OBJECTIVE: This study aimed to introduce the EBM on Fast Healthcare Interoperability Resources (FHIR) project (EBMonFHIR), which is extending the methods and infrastructure of Health Level Seven (HL7) FHIR to provide an interoperability standard for the electronic exchange of health-related scientific knowledge.
METHODS: As an ongoing process, the project creates and refines FHIR resources to represent evidence from clinical studies and syntheses of those studies and develops tools to assist with the creation and visualization of FHIR resources.
RESULTS: The EBMonFHIR project created FHIR resources (ie, ArtifactAssessment, Citation, Evidence, EvidenceReport, and EvidenceVariable) for representing evidence. The COVID-19 Knowledge Accelerator (COKA) project, now Health Evidence Knowledge Accelerator (HEvKA), took this work further and created FHIR resources that express EvidenceReport, Citation, and ArtifactAssessment concepts.

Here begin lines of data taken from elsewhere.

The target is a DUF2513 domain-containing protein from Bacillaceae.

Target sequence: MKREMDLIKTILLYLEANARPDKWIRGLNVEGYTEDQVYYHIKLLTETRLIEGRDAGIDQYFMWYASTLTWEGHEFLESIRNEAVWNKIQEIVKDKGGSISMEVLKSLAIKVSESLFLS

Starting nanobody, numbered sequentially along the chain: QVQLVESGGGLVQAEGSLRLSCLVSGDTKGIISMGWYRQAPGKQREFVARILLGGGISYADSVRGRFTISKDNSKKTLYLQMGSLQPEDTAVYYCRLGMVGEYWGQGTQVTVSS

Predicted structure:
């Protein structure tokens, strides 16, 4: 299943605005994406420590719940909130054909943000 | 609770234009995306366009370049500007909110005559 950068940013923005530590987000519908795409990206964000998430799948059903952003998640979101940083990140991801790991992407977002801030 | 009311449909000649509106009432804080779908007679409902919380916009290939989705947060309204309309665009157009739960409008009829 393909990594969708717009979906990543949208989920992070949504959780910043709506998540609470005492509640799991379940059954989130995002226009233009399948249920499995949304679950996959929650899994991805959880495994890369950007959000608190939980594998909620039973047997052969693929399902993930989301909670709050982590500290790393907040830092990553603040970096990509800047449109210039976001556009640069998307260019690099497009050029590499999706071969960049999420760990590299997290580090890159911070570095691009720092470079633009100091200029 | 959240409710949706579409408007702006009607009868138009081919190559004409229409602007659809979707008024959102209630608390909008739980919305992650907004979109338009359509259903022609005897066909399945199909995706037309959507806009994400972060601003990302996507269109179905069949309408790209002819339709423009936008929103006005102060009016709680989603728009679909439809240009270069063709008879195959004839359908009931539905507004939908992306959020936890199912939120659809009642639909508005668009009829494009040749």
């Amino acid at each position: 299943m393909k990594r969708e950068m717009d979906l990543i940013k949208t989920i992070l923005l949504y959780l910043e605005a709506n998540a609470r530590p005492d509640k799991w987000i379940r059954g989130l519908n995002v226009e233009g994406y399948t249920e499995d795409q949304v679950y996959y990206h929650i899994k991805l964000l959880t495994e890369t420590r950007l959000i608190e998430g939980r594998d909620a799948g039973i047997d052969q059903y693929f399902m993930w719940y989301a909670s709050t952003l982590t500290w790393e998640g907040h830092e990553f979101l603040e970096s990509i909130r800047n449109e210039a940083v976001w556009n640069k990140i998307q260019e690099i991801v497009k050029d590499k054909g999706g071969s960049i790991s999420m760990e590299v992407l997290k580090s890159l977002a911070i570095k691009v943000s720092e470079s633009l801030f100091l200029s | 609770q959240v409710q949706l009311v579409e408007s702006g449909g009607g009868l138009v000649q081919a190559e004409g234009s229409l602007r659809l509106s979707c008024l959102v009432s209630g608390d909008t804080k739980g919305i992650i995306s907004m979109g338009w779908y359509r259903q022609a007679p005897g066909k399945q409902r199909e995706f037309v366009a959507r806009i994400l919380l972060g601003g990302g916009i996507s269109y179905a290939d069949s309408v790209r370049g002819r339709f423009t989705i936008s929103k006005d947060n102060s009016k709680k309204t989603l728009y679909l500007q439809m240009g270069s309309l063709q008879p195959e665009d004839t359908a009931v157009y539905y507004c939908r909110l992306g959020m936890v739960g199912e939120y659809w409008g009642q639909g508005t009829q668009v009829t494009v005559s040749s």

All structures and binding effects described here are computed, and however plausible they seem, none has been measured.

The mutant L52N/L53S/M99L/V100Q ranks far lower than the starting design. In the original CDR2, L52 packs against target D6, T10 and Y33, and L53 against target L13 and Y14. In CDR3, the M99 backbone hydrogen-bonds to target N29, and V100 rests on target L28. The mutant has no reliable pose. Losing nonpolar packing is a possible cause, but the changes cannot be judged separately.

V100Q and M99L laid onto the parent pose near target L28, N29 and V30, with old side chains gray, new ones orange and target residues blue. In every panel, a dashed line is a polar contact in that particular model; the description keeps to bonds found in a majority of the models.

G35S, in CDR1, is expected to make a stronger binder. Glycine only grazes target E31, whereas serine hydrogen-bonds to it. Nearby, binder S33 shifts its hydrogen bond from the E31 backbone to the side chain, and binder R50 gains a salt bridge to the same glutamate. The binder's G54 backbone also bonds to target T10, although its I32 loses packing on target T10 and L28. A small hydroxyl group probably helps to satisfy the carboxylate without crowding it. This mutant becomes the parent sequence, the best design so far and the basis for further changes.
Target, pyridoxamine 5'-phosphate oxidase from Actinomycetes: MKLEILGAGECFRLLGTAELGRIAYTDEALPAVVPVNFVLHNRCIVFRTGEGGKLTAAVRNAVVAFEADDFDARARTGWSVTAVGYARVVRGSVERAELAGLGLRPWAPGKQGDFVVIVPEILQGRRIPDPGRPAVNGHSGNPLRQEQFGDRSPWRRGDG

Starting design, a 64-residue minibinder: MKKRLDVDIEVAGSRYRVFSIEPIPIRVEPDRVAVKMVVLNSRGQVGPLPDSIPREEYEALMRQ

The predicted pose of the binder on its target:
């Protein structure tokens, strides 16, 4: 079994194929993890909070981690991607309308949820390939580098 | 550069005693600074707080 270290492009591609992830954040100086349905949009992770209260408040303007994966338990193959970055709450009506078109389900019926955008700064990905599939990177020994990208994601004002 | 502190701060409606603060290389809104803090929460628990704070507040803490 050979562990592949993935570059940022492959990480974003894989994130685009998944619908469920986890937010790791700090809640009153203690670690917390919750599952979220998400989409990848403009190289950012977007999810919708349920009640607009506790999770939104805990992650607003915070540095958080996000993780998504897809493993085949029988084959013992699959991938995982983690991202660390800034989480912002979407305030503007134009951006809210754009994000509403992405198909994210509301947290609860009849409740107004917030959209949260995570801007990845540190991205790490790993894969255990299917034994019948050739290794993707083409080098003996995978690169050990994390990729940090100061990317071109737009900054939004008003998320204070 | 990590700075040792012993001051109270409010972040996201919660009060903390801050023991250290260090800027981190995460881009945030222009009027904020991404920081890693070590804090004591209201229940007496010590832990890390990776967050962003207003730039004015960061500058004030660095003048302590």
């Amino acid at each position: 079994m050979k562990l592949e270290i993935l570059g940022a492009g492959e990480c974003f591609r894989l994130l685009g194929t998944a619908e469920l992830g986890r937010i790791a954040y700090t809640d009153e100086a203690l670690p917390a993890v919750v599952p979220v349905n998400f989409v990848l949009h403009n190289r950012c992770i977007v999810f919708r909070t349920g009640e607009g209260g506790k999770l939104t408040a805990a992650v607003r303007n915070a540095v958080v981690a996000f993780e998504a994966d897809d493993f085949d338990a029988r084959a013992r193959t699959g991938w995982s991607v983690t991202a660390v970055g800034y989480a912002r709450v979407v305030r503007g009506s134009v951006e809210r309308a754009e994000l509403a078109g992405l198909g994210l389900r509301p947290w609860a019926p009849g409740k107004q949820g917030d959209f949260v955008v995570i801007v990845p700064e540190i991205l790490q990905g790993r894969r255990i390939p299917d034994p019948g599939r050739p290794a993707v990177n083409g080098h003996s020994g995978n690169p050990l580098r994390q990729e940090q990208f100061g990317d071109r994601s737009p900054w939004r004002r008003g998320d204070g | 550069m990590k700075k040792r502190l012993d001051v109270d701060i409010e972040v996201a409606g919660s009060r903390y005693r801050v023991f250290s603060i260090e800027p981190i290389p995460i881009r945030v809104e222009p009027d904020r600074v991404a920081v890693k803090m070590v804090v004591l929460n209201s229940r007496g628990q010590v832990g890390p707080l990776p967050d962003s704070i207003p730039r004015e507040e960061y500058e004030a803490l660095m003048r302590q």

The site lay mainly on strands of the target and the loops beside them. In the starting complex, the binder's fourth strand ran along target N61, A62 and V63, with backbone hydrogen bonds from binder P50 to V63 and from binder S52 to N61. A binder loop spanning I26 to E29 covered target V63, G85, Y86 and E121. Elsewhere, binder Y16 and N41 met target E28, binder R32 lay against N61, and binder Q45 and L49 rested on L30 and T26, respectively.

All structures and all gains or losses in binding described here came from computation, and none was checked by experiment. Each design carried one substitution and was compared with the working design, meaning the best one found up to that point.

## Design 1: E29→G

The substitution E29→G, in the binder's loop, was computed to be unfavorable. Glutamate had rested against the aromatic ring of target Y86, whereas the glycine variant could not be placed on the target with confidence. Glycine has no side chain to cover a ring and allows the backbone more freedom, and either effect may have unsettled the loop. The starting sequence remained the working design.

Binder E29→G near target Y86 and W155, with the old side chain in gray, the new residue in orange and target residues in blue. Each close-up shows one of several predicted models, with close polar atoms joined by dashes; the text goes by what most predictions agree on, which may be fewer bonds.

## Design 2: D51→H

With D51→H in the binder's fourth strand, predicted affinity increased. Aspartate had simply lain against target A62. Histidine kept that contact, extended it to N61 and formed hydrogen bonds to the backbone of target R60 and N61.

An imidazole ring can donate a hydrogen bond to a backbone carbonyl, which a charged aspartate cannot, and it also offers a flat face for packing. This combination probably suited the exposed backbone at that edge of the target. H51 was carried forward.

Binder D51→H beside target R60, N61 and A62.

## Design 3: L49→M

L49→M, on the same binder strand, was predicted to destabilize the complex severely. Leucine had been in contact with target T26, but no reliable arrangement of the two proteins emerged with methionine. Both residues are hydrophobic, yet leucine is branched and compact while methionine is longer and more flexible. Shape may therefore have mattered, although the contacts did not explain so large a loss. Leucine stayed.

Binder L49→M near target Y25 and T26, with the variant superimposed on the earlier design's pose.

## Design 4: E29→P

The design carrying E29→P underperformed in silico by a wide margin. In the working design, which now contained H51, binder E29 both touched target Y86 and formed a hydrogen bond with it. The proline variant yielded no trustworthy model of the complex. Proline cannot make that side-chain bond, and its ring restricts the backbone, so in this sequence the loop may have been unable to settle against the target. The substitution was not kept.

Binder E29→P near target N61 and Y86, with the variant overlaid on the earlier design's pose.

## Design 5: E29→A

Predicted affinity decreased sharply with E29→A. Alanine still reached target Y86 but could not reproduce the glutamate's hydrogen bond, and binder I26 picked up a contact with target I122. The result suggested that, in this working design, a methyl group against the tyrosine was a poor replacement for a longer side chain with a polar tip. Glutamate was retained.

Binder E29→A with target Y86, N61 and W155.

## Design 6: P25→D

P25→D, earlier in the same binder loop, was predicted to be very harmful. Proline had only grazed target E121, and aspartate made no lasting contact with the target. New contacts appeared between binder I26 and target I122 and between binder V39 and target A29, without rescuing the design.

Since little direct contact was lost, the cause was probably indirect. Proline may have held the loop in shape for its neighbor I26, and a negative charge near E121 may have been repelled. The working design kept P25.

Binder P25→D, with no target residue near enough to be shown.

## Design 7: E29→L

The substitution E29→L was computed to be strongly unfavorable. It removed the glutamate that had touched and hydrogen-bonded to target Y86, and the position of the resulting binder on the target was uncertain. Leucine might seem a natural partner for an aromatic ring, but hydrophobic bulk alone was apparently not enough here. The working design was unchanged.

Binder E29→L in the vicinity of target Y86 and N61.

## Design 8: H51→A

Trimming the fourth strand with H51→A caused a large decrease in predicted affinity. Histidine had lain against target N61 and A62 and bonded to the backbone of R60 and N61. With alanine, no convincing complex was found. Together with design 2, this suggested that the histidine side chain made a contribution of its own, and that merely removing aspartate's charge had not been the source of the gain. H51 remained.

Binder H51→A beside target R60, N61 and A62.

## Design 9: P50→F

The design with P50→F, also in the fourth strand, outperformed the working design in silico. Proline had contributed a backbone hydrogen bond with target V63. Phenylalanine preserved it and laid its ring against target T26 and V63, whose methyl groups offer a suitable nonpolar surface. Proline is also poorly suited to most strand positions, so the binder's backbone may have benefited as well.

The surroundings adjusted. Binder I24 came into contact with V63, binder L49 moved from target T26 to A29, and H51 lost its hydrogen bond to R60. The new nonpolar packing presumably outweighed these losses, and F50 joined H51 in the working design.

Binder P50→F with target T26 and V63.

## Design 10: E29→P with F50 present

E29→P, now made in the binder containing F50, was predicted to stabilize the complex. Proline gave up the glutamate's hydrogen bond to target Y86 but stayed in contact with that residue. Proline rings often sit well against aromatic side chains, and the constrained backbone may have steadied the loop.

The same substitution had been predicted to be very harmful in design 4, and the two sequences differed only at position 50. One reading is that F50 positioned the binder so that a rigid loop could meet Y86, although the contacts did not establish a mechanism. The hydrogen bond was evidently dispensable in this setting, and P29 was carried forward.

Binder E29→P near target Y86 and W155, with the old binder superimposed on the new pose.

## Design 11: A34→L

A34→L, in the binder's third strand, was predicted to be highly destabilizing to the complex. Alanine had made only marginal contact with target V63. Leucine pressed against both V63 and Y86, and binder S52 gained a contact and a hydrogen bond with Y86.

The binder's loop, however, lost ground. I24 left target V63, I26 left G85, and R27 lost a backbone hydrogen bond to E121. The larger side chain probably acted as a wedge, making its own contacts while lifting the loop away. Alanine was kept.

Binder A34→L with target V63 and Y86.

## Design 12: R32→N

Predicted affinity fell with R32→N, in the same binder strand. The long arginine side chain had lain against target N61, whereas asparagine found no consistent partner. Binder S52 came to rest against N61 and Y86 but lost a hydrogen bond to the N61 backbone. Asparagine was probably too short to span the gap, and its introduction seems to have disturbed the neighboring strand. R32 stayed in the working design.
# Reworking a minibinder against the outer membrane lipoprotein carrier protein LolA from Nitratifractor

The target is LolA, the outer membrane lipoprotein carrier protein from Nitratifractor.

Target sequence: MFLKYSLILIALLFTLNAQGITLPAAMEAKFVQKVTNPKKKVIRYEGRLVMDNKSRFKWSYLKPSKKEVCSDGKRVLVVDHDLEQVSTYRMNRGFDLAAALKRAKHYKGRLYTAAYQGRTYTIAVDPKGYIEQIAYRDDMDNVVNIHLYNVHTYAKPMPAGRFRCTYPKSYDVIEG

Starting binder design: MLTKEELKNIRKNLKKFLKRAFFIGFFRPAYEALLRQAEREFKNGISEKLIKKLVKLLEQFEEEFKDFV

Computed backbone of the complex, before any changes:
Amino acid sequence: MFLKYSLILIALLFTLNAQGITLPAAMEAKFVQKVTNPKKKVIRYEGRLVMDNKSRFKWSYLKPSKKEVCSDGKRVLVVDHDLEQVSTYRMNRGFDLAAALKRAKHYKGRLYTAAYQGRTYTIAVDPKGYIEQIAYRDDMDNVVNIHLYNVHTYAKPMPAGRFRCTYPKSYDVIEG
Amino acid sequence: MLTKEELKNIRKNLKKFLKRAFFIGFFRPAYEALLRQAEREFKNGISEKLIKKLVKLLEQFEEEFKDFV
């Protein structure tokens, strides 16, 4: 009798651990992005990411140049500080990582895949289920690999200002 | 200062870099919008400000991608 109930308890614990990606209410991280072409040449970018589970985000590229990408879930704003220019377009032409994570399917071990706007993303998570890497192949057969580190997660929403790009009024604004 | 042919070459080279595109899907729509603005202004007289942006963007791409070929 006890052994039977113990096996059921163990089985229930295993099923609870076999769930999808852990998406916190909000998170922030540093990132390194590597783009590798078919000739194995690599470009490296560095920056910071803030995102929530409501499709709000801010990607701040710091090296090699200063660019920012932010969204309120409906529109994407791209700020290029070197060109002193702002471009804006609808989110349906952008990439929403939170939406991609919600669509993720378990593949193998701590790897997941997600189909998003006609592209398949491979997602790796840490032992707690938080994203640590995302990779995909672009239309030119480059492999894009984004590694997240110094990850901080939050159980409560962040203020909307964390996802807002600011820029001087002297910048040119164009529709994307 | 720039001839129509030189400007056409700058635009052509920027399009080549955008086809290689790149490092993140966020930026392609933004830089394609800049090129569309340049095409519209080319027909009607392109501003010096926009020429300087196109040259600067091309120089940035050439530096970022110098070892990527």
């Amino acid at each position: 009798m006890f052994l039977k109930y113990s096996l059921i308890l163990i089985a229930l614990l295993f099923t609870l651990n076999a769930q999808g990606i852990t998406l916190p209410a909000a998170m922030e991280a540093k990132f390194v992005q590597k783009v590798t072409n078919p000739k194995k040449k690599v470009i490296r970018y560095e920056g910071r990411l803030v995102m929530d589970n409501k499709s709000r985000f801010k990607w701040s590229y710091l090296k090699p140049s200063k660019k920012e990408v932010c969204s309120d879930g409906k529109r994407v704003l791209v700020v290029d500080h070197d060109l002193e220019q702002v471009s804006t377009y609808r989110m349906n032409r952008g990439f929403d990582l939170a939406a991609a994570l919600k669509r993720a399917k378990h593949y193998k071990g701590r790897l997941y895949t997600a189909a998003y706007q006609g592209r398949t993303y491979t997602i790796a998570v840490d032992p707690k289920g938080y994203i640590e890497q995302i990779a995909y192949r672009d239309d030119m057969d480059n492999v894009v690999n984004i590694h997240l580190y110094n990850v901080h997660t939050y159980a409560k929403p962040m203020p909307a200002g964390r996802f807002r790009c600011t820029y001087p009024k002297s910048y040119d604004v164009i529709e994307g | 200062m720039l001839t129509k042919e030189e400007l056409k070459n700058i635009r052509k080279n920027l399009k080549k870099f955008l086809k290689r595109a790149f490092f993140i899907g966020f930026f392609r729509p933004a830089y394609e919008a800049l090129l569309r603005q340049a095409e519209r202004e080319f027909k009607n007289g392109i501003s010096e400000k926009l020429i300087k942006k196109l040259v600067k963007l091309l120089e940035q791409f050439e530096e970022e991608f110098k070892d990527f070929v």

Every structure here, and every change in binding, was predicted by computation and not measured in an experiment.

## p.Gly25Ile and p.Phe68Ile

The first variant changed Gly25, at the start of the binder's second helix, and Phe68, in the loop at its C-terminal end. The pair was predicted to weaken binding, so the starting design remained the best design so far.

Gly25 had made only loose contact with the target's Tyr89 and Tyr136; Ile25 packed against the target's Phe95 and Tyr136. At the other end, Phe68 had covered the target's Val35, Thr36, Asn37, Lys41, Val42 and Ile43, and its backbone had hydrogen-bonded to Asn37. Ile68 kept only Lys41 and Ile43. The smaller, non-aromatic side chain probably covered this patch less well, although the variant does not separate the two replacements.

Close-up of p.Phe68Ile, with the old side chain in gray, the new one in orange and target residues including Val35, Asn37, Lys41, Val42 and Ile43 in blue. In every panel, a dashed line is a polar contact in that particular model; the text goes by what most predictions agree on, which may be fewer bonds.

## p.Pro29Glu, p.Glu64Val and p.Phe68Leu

The group is (1) continually refining FHIR resources to support the representation of EBM; (2) developing controlled terminology related to EBM (ie, study design, statistic type, statistical model, and risk of bias); and (3) developing tools to facilitate the visualization and data entry of EBM information into FHIR resources, including human-readable interfaces and JSON viewers.
CONCLUSIONS: EBMonFHIR resources in conjunction with other FHIR resources can support relaying EBM components in a manner that is interoperable and consumable by downstream tools and health information technology systems to support the users of evidence.